Two papers in this issue of Development investigate how the mechanical and geometric properties of plant tissues contribute to growth, and how they are developmentally regulated.

Plant growth involves coordinated expansion of multiple tissue layers; where imbalances in growth rates occur, this can lead to significant mechanical stress and tissue cracking. In the plant stem, the outer epidermal wall is thought to be a load-bearing layer under tension, confining expansion of the inner tissues that are under compression. Both biochemical and biomechanical cues are believed to be involved in coordinating growth between these layers such that the stem remains intact. Ali Ferjani and colleagues set out to test this model, using a mutant Arabidopsis strain, clv3-8 det3-1, that displays spontaneous cracking of the stem. The clv3-8 mutation promotes proliferation, while det3-1 mutants show reduction in cell wall stiffness. The authors provide evidence that the higher proliferation in these mutants correlates with increased mechanical stress in the epidermal layer and propose that this – combined with the weaker cell walls – leads to a loss of tissue integrity and cracking. Subsequently, the cracks relieve the tension, allowing increased expansion of the inner layer. Thus, these data support the idea that the epidermal layer acts as a load-bearing layer that constrains growth, and that mechanical feedback between inner and outer layers acts to coordinate growth of the plant stem.

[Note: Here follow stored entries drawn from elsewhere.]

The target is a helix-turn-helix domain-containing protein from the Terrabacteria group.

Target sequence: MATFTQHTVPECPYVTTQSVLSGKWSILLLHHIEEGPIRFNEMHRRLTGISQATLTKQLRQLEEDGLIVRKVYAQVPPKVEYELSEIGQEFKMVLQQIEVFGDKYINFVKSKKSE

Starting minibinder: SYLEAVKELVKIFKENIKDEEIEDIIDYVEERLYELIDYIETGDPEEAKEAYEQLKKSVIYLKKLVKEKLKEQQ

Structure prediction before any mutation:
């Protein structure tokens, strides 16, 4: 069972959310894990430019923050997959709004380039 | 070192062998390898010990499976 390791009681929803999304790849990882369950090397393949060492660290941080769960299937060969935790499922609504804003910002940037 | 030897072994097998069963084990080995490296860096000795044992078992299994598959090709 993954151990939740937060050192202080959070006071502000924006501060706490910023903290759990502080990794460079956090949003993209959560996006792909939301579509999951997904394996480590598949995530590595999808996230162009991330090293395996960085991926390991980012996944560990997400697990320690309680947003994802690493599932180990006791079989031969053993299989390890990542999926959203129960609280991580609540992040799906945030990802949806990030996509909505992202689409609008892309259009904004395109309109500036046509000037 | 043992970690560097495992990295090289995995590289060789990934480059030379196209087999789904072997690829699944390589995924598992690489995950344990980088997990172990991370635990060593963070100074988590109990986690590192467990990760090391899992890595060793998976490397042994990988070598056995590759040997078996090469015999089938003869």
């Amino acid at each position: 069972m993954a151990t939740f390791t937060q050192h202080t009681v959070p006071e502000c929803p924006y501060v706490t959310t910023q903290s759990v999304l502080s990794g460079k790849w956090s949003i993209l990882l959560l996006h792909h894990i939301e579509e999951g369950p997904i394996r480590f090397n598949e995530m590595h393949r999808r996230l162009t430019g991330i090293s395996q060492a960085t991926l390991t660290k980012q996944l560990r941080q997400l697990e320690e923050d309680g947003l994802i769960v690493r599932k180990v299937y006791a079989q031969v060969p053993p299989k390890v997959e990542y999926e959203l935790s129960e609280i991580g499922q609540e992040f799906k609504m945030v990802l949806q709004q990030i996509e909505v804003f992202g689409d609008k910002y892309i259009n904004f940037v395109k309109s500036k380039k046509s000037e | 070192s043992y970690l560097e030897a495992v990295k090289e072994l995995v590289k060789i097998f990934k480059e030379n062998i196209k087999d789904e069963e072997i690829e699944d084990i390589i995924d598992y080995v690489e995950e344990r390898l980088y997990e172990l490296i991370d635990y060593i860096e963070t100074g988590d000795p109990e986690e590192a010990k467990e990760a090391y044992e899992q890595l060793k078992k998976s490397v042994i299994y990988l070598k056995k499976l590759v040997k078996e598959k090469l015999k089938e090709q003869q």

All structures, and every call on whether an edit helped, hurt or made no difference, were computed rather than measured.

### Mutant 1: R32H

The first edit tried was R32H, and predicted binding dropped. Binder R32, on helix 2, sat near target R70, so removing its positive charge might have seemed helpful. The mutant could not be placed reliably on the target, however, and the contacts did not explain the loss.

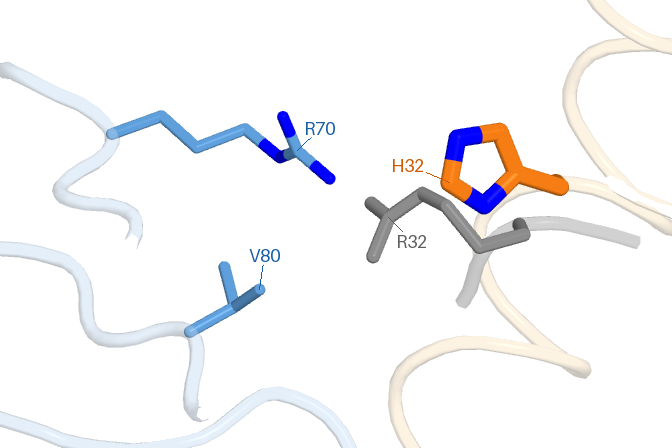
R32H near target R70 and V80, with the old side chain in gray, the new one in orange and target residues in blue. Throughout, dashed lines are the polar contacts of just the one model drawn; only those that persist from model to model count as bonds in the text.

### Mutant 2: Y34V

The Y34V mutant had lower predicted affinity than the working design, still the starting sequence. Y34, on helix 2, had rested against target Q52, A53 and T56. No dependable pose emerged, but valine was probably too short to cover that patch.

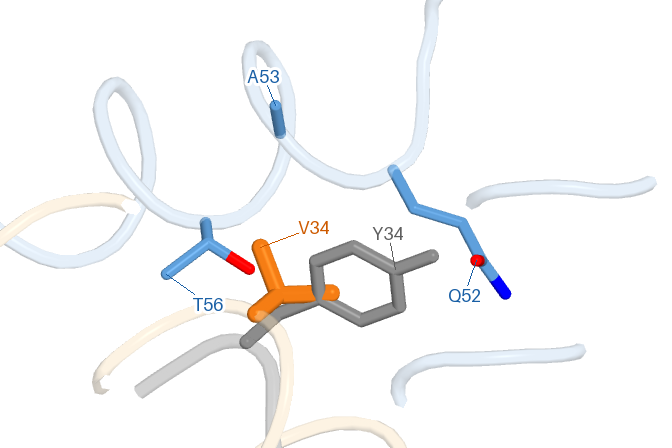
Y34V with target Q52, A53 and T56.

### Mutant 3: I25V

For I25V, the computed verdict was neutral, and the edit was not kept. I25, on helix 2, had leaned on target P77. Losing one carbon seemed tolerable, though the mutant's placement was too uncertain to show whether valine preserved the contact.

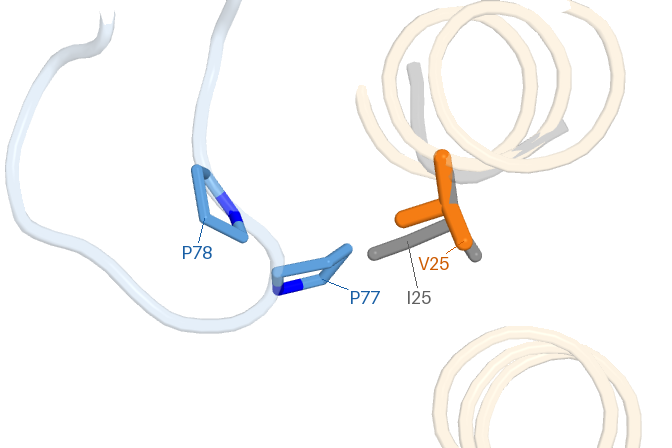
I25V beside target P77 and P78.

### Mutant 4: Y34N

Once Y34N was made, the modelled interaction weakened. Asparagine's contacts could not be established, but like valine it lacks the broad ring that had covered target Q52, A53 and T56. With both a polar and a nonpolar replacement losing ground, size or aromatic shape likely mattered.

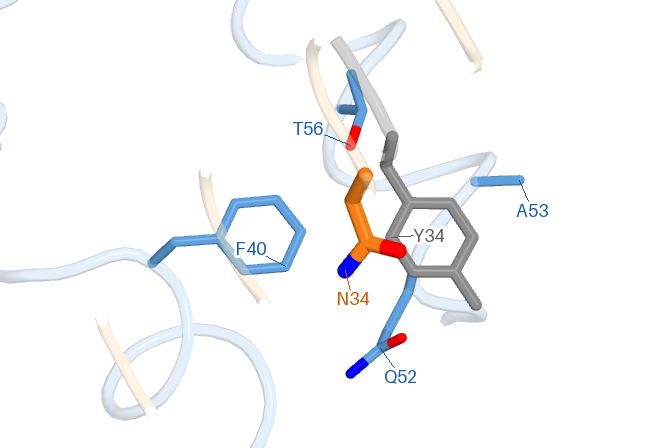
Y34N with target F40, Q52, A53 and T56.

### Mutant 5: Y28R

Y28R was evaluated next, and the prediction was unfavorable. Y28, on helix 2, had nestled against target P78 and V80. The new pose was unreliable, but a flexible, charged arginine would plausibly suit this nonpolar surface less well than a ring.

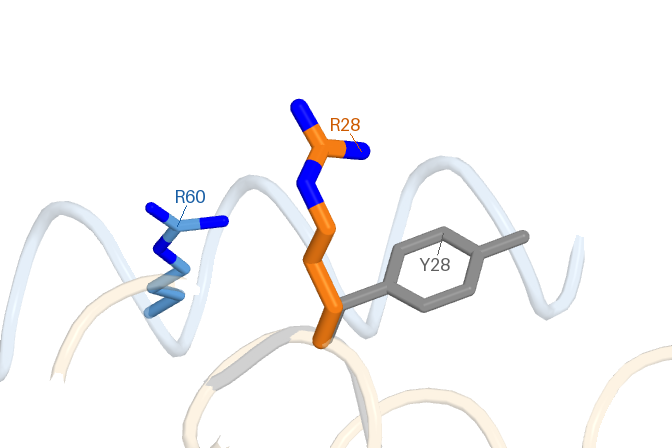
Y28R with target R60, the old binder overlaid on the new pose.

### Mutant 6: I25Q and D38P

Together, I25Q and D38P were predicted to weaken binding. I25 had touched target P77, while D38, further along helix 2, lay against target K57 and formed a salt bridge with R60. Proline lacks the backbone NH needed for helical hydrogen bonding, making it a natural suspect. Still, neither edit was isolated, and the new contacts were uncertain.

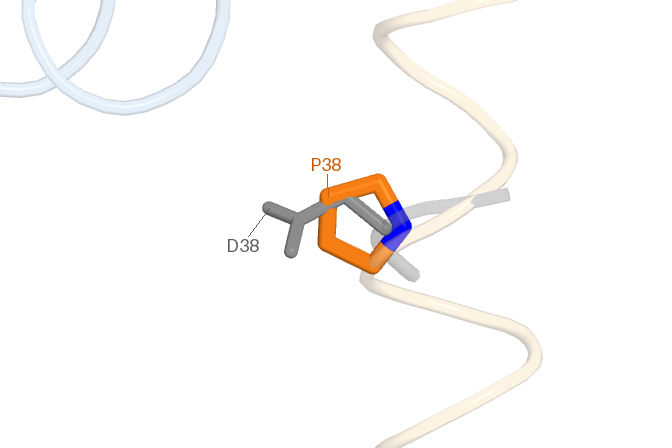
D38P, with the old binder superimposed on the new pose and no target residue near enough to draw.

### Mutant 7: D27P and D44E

Plant root tips must be able to efficiently penetrate soil without losing mechanical integrity. The domed shape of root tips appears highly conserved across species, suggesting that their shape may be under evolutionary constraint. Using morphometric analysis and mathematical modelling, Tatsuaki Goh, Koichi Fujimoto and colleagues investigate how root tip shape is defined – from both a geometric and a developmental perspective. They first show that the shape of primary and lateral root tips in Arabidopsis, and in several other species, can best be described by a catenary curve: the curve described by a free-hanging chain suspended between two points. Mechanically, generating such a curve in a growing structure requires the existence of a sharp boundary between a proliferating and non-proliferating region at the lateral edge of the root primordium, along with spatially uniform unidirectional tissue growth within the growing tip. Arabidopsis root primordia display both these characteristics, and mutants that disrupt either requirement lead to a deviation from the catenary shape. The authors further show – computationally – that mechanical force is uniformly distributed across the surface of a root tip with a catenary curve, and propose that this may aid efficient penetration into the soil.